Conversations
- Genre: Interview programme
- Country of origin: Australia
- Home station: Radio National ABC Local Radio
- Hosted by: Richard Fidler and Sarah Kanowski
- Original release: 2006
- No. of episodes: 3000 approx
- Website: www.abc.net.au/radio/programs/conversations/

= Conversations (radio program) =

Australian radio interview program

Conversations, formerly Conversations with Richard Fidler, is an Australian radio program broadcast on the ABC's local radio stations (except in Victoria) and Radio National every weekday. It is hosted by Richard Fidler (on Mondays, Tuesdays and Wednesdays) and Sarah Kanowski (on Thursdays and Fridays).
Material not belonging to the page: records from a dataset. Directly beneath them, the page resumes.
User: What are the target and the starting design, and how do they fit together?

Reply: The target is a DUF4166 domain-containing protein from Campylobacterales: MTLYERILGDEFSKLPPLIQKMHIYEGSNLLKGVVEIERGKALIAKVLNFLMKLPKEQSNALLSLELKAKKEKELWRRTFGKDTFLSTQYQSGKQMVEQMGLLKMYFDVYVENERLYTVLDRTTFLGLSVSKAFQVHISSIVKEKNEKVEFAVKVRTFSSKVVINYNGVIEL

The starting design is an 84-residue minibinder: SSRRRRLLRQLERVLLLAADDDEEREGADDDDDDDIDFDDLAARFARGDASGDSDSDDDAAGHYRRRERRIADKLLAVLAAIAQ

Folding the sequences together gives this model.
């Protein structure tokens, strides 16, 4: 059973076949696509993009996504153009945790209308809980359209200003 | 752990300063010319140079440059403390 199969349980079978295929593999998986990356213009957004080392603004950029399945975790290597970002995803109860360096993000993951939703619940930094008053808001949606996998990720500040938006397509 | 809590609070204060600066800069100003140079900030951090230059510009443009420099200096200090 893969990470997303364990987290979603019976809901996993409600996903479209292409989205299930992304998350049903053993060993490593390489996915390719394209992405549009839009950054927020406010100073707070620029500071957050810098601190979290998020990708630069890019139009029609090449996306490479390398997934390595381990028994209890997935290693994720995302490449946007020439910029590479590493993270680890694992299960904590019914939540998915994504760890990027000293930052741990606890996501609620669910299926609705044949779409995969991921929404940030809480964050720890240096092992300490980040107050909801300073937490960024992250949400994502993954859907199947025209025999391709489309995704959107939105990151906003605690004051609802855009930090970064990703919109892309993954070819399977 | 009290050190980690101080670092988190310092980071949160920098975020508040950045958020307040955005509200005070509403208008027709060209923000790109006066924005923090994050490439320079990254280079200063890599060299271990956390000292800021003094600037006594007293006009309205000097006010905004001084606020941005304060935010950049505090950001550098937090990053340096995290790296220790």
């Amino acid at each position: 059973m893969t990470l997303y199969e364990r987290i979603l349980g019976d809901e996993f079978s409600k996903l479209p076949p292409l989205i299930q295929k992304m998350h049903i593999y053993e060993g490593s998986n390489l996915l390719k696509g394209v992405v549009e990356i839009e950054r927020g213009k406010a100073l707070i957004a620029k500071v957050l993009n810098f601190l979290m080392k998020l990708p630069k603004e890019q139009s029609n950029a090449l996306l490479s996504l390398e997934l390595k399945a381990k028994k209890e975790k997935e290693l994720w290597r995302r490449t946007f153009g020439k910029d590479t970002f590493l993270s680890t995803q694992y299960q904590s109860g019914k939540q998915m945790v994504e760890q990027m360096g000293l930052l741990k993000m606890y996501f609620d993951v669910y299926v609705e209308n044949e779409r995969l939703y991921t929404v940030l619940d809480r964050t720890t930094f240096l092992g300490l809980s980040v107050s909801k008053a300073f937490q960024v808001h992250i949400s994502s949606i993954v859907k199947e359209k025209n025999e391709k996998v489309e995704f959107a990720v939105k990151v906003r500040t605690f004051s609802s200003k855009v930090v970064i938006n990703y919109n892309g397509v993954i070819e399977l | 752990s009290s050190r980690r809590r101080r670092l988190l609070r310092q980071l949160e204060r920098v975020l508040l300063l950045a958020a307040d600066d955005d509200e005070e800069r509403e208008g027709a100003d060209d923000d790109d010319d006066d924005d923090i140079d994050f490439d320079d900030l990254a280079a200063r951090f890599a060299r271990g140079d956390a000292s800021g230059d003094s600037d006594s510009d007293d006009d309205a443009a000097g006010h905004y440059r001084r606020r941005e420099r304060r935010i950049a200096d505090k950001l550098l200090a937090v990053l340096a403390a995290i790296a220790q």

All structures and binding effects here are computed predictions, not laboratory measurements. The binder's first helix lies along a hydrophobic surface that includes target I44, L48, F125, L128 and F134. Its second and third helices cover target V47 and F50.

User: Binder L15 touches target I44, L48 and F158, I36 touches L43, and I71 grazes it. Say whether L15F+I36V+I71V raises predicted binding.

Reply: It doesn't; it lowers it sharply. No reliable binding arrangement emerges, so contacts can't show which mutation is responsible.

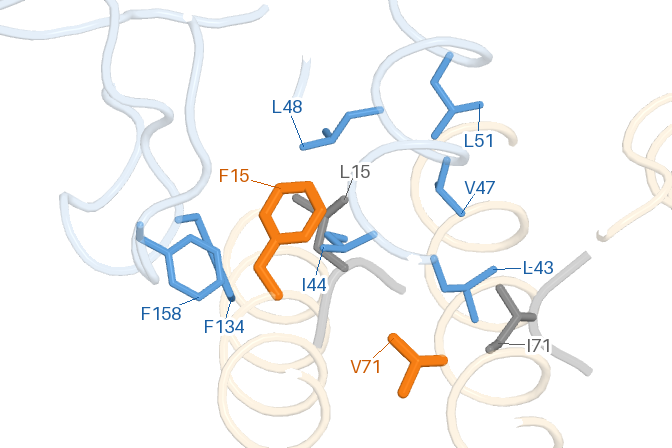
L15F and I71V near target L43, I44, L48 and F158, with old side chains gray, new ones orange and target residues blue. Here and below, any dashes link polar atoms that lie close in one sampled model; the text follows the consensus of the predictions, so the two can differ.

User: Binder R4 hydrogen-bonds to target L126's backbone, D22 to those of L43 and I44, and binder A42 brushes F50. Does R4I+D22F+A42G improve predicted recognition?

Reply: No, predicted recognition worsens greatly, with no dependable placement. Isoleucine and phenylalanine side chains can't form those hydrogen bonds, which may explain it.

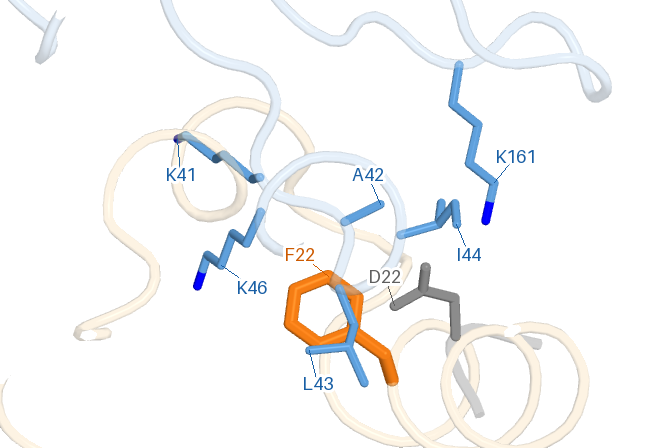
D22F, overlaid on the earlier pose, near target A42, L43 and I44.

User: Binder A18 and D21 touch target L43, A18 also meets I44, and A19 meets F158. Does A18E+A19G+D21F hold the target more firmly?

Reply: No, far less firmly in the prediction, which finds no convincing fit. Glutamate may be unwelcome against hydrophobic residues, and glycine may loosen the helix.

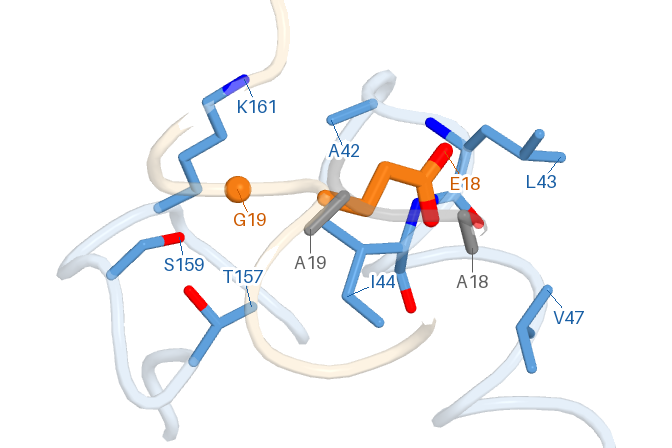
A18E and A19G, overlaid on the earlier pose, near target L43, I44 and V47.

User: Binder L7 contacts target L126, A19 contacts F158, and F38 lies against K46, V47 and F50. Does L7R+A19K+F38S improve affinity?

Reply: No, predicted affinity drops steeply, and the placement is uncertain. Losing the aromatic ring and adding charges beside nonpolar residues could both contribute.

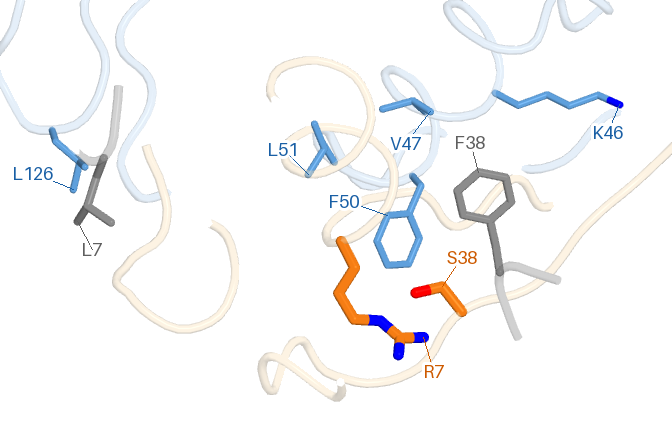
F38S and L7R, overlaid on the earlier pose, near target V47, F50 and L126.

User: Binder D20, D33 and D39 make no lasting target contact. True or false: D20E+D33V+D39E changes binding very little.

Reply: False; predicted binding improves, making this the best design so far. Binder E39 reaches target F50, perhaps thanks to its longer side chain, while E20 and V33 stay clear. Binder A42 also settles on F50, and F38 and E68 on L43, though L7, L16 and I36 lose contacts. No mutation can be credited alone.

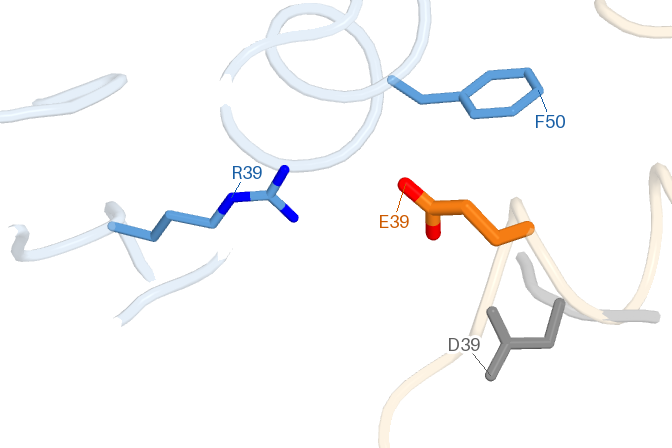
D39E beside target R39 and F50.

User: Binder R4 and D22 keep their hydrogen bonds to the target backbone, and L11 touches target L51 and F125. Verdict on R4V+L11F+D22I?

==History and description==
The program has been running since 2006 on ABC Local Radio and since 2012 on Radio National, and as of 2021 is broadcast each weekday on ABC Local Radio in all Australian states except Victoria, and on ABC Radio National. It has over many years been one of the top five most downloaded podcasts in Australia, according to iTunes charts. Since 2016 it has been the Most Downloaded Australian podcast on iTunes Australia.

In 2018, the program's name changed to Conversations, and former Radio National arts journalist Sarah Kanowski joined Fidler as a regular host. The two presenters share duties, with Fidler usually presenting on Monday to Wednesday and Kanowski on Thursday and Friday.